Summary: A white police officer who killed a black man won a financial settlement from the city, saying he was racially discriminated against.
Police officer Canyon Boykin is awaiting trial for the killing of Ricky Ball in October 2015. In September of 2016, he was indicted on manslaughter charges, but Buzzfeed News stated that if history is any indicator, Boykin is more than likely going to escape punishment. Additionally, Boykin has profited from the death.
Shortly after Boykin shot Ball as he ran away during a traffic stop, the police officer sued the city for racial discrimination. Boykin argued that he had faced discrimination because he was a white cop who killed a black man.
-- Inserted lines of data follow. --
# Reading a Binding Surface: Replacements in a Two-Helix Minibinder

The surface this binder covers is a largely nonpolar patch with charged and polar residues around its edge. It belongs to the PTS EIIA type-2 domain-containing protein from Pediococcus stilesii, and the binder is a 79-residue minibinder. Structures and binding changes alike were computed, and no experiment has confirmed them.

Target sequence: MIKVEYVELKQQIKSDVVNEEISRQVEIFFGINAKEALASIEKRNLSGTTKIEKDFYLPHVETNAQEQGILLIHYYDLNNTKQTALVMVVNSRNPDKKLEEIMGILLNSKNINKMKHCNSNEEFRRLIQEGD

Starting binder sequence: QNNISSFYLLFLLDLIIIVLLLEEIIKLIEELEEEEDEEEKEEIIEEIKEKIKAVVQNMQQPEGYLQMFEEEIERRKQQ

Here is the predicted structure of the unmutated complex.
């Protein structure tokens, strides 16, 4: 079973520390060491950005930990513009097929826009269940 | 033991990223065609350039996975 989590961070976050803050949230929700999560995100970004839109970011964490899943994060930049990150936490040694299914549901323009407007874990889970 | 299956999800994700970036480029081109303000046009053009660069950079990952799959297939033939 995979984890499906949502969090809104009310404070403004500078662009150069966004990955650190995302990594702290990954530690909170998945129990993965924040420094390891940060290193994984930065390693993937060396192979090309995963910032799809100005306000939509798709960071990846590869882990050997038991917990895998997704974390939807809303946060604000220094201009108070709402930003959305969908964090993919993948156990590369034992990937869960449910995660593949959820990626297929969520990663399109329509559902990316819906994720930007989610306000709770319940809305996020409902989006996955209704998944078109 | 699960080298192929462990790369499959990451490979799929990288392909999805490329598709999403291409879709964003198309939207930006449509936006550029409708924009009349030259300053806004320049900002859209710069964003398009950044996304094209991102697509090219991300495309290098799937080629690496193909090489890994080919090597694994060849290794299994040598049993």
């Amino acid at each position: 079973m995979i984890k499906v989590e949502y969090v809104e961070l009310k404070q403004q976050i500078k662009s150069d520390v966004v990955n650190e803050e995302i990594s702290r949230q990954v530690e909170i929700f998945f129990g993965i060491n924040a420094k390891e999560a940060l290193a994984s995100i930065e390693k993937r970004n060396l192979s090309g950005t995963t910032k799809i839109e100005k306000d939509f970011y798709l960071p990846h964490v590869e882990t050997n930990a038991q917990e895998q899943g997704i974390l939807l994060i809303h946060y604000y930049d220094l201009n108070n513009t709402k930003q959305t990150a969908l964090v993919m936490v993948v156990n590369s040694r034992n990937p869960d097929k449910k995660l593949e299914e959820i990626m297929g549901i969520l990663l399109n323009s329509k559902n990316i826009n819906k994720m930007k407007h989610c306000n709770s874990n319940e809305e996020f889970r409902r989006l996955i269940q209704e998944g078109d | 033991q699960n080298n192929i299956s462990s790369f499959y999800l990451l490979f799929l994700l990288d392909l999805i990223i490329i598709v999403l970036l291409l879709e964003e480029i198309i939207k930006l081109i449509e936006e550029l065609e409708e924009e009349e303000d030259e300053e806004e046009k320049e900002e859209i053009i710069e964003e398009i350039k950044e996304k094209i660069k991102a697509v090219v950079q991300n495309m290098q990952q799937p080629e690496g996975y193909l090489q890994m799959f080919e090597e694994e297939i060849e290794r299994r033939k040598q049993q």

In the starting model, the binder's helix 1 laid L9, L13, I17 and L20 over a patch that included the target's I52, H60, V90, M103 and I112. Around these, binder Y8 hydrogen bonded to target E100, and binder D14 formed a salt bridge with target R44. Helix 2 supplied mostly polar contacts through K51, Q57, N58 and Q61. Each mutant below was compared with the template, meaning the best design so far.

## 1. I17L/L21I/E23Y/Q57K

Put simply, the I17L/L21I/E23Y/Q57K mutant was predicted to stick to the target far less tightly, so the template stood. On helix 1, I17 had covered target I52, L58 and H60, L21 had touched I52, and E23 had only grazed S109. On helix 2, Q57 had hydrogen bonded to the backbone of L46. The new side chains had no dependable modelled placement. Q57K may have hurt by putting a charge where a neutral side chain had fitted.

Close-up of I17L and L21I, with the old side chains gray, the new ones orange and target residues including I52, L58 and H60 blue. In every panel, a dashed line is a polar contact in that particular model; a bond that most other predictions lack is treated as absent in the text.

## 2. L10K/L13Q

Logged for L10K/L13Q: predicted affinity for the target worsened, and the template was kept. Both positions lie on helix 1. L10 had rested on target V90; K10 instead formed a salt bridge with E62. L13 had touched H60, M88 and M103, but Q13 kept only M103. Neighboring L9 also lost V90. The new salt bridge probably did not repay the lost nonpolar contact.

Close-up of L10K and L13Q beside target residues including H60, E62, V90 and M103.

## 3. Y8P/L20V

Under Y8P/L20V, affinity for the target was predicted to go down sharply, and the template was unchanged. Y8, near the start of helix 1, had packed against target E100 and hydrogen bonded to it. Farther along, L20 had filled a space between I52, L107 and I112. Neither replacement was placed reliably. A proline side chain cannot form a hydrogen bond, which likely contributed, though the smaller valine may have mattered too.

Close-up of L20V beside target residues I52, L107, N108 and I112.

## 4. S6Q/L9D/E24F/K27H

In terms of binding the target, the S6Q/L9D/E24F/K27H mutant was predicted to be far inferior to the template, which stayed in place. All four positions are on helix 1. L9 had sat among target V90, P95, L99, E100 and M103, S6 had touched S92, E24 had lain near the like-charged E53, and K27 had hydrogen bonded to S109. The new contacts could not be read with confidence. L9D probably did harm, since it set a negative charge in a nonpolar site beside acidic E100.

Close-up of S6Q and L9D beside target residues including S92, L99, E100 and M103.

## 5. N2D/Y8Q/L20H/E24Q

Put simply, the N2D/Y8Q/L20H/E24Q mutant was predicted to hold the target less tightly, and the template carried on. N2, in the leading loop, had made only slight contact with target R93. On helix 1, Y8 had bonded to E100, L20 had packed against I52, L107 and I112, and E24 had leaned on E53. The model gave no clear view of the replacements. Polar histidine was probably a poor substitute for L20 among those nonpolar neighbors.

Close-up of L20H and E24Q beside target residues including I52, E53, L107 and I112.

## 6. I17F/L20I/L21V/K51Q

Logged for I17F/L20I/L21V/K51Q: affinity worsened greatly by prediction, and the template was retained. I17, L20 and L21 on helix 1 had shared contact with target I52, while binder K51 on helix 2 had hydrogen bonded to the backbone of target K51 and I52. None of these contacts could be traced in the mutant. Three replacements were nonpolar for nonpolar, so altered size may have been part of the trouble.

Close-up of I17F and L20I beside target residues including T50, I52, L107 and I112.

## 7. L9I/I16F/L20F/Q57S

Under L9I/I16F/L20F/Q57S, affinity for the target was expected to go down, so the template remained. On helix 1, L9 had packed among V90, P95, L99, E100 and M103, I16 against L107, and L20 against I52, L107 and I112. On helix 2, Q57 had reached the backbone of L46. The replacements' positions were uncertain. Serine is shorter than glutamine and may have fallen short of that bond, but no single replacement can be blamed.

Instead of going to trial, the city settled the case for an undisclosed sum.
Buzzfeed News said that although the shooting of Ricky Ball resulted in public outrage, insiders believe that Boykin will ultimately not be convicted of a crime.
“That’s what really made me realize how much is stacked against us,” Ernesto Ball, Ricky’s cousin, told Buzzfeed News. “That’s the moment I began to think that maybe these cops can really get away with whatever.”
The publication discovered that over the past 10 years at least 25 white police officers have filed racial discrimination cases, and about nine of those cases were settled for money. These cases involved allegations of not being promoted for being white or for facing reprimands for doing something considered racist.
The Boykin case was unique because it was the only racial discrimination case that involved a fatal shooting. Throughout the country, numerous black people have been killed during a police encounter, and about eight police officers, including Boykin, have been indicted. However, the seven other officers were all found not guilty during trial.
The police officers who were let go all said that they used force because they felt fear for their lives, the excuse Boykin gave. However, on the police radio, Boykin was recorded saying, “God, please still be in the car motherfucker. Please still be in the fucking car. If I get my fucking hands on him…Goddamn it, motherfucker,” referring to the man he would eventually gun down.
Buzzfeed News said that the law requires police officers to show cause before firing, but standards of cause differ from state-to-state.
“As of 1984, it was legal in most states for an officer to fatally shoot any suspected felon attempting to flee. That year, a Memphis police officer killed 15-year-old Edward Garner. The officer, Elton Hymon, said he assumed Garner was unarmed but fired anyway because he spotted the boy running from the scene of a reported burglary attempt. The officer was not charged, but Garner’s father sued the city, and the case reached the Supreme Court, which ruled in 1985 that Garner’s Fourth Amendment rights had been violated. An officer can’t shoot somebody running from them unless they have “probable cause to believe that the suspect poses a significant threat of death or serious physical injury to the officer or others,” the 6–3 majority opinion stated,” Buzzfeed News said. “That standard, paired with another ruling four years later saying use of force must be “objectively reasonable,” set constitutional limits, but it doesn’t dictate criminal code.”
In Boykin’s case, he faces trial in Mississippi, which Buzzfeed said had updated police deadly force statutes which may confuse jurors.
“People are outraged when juries return an acquittal, and they don’t realize jurors may have had genuine reasons to be divided or confused,” said Brandon Garrett, a law professor at Duke University.
Boykin’s trial was originally set for October 2017 but it was postponed due to media attention.